• _What you should do_: Please retype the entries below exactly as they are written.

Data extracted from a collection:
============

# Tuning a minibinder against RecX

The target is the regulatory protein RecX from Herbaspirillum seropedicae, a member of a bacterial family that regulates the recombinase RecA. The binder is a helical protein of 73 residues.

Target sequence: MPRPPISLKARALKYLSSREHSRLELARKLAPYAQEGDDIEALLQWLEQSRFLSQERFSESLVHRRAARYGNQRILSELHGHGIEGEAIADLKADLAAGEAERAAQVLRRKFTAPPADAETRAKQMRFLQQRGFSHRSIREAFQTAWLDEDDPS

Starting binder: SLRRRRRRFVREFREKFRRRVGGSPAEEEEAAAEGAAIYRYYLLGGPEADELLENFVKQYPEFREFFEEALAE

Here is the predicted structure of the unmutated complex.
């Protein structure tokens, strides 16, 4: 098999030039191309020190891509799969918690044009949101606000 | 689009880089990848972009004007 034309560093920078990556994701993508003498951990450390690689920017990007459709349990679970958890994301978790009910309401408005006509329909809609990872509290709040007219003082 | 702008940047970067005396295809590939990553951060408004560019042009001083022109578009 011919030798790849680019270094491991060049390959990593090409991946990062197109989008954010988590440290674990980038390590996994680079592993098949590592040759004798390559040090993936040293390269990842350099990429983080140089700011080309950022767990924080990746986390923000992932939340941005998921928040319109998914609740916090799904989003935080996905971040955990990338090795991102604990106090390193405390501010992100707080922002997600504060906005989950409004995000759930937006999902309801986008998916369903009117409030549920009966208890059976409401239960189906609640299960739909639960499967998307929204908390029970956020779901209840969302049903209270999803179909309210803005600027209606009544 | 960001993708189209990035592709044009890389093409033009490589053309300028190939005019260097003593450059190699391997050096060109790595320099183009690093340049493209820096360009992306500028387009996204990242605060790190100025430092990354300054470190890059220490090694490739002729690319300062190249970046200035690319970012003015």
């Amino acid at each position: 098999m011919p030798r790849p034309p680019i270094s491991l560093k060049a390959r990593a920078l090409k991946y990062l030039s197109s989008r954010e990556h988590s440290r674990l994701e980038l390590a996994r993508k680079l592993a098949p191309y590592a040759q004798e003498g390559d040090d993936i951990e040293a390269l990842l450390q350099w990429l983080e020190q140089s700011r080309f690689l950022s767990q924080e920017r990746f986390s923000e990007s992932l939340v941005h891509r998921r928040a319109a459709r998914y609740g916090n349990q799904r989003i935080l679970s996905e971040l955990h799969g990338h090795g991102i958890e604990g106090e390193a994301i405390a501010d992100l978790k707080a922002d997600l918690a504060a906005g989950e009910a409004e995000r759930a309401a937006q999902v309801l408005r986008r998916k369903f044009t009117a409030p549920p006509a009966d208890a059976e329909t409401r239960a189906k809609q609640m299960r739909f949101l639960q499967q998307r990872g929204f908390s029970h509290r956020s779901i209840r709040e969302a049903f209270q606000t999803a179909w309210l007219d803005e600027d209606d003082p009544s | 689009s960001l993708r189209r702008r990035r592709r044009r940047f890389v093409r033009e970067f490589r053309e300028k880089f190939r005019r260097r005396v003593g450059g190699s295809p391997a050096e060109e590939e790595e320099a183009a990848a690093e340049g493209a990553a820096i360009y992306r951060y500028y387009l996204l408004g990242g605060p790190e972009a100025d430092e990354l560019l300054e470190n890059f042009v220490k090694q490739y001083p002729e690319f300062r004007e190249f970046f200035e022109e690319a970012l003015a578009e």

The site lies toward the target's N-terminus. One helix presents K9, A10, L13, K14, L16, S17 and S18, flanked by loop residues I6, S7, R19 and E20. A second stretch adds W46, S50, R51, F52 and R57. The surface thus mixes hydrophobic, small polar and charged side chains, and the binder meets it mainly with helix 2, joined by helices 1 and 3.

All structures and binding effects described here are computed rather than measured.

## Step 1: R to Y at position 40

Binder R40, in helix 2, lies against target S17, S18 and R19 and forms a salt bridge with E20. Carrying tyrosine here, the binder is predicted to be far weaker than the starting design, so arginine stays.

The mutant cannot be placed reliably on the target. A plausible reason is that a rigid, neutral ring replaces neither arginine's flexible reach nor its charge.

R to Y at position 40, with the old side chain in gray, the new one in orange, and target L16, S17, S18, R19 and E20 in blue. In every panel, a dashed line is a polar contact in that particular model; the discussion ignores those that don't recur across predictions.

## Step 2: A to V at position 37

============

• _Output below_:
# Tuning a minibinder against RecX

The target is the regulatory protein RecX from Herbaspirillum seropedicae, a member of a bacterial family that regulates the recombinase RecA. The binder is a helical protein of 73 residues.

Target sequence: MPRPPISLKARALKYLSSREHSRLELARKLAPYAQEGDDIEALLQWLEQSRFLSQERFSESLVHRRAARYGNQRILSELHGHGIEGEAIADLKADLAAGEAERAAQVLRRKFTAPPADAETRAKQMRFLQQRGFSHRSIREAFQTAWLDEDDPS

Starting binder: SLRRRRRRFVREFREKFRRRVGGSPAEEEEAAAEGAAIYRYYLLGGPEADELLENFVKQYPEFREFFEEALAE

Here is the predicted structure of the unmutated complex.
């Protein structure tokens, strides 16, 4: 098999030039191309020190891509799969918690044009949101606000 | 689009880089990848972009004007 034309560093920078990556994701993508003498951990450390690689920017990007459709349990679970958890994301978790009910309401408005006509329909809609990872509290709040007219003082 | 702008940047970067005396295809590939990553951060408004560019042009001083022109578009 011919030798790849680019270094491991060049390959990593090409991946990062197109989008954010988590440290674990980038390590996994680079592993098949590592040759004798390559040090993936040293390269990842350099990429983080140089700011080309950022767990924080990746986390923000992932939340941005998921928040319109998914609740916090799904989003935080996905971040955990990338090795991102604990106090390193405390501010992100707080922002997600504060906005989950409004995000759930937006999902309801986008998916369903009117409030549920009966208890059976409401239960189906609640299960739909639960499967998307929204908390029970956020779901209840969302049903209270999803179909309210803005600027209606009544 | 960001993708189209990035592709044009890389093409033009490589053309300028190939005019260097003593450059190699391997050096060109790595320099183009690093340049493209820096360009992306500028387009996204990242605060790190100025430092990354300054470190890059220490090694490739002729690319300062190249970046200035690319970012003015």
């Amino acid at each position: 098999m011919p030798r790849p034309p680019i270094s491991l560093k060049a390959r990593a920078l090409k991946y990062l030039s197109s989008r954010e990556h988590s440290r674990l994701e980038l390590a996994r993508k680079l592993a098949p191309y590592a040759q004798e003498g390559d040090d993936i951990e040293a390269l990842l450390q350099w990429l983080e020190q140089s700011r080309f690689l950022s767990q924080e920017r990746f986390s923000e990007s992932l939340v941005h891509r998921r928040a319109a459709r998914y609740g916090n349990q799904r989003i935080l679970s996905e971040l955990h799969g990338h090795g991102i958890e604990g106090e390193a994301i405390a501010d992100l978790k707080a922002d997600l918690a504060a906005g989950e009910a409004e995000r759930a309401a937006q999902v309801l408005r986008r998916k369903f044009t009117a409030p549920p006509a009966d208890a059976e329909t409401r239960a189906k809609q609640m299960r739909f949101l639960q499967q998307r990872g929204f908390s029970h509290r956020s779901i209840r709040e969302a049903f209270q606000t999803a179909w309210l007219d803005e600027d209606d003082p009544s | 689009s960001l993708r189209r702008r990035r592709r044009r940047f890389v093409r033009e970067f490589r053309e300028k880089f190939r005019r260097r005396v003593g450059g190699s295809p391997a050096e060109e590939e790595e320099a183009a990848a690093e340049g493209a990553a820096i360009y992306r951060y500028y387009l996204l408004g990242g605060p790190e972009a100025d430092e990354l560019l300054e470190n890059f042009v220490k090694q490739y001083p002729e690319f300062r004007e190249f970046f200035e022109e690319a970012l003015a578009e």

The site lies toward the target's N-terminus. One helix presents K9, A10, L13, K14, L16, S17 and S18, flanked by loop residues I6, S7, R19 and E20. A second stretch adds W46, S50, R51, F52 and R57. The surface thus mixes hydrophobic, small polar and charged side chains, and the binder meets it mainly with helix 2, joined by helices 1 and 3.

All structures and binding effects described here are computed rather than measured.

## Step 1: R to Y at position 40

Binder R40, in helix 2, lies against target S17, S18 and R19 and forms a salt bridge with E20. Carrying tyrosine here, the binder is predicted to be far weaker than the starting design, so arginine stays.

The mutant cannot be placed reliably on the target. A plausible reason is that a rigid, neutral ring replaces neither arginine's flexible reach nor its charge.

R to Y at position 40, with the old side chain in gray, the new one in orange, and target L16, S17, S18, R19 and E20 in blue. In every panel, a dashed line is a polar contact in that particular model; the discussion ignores those that don't recur across predictions.

## Step 2: A to V at position 37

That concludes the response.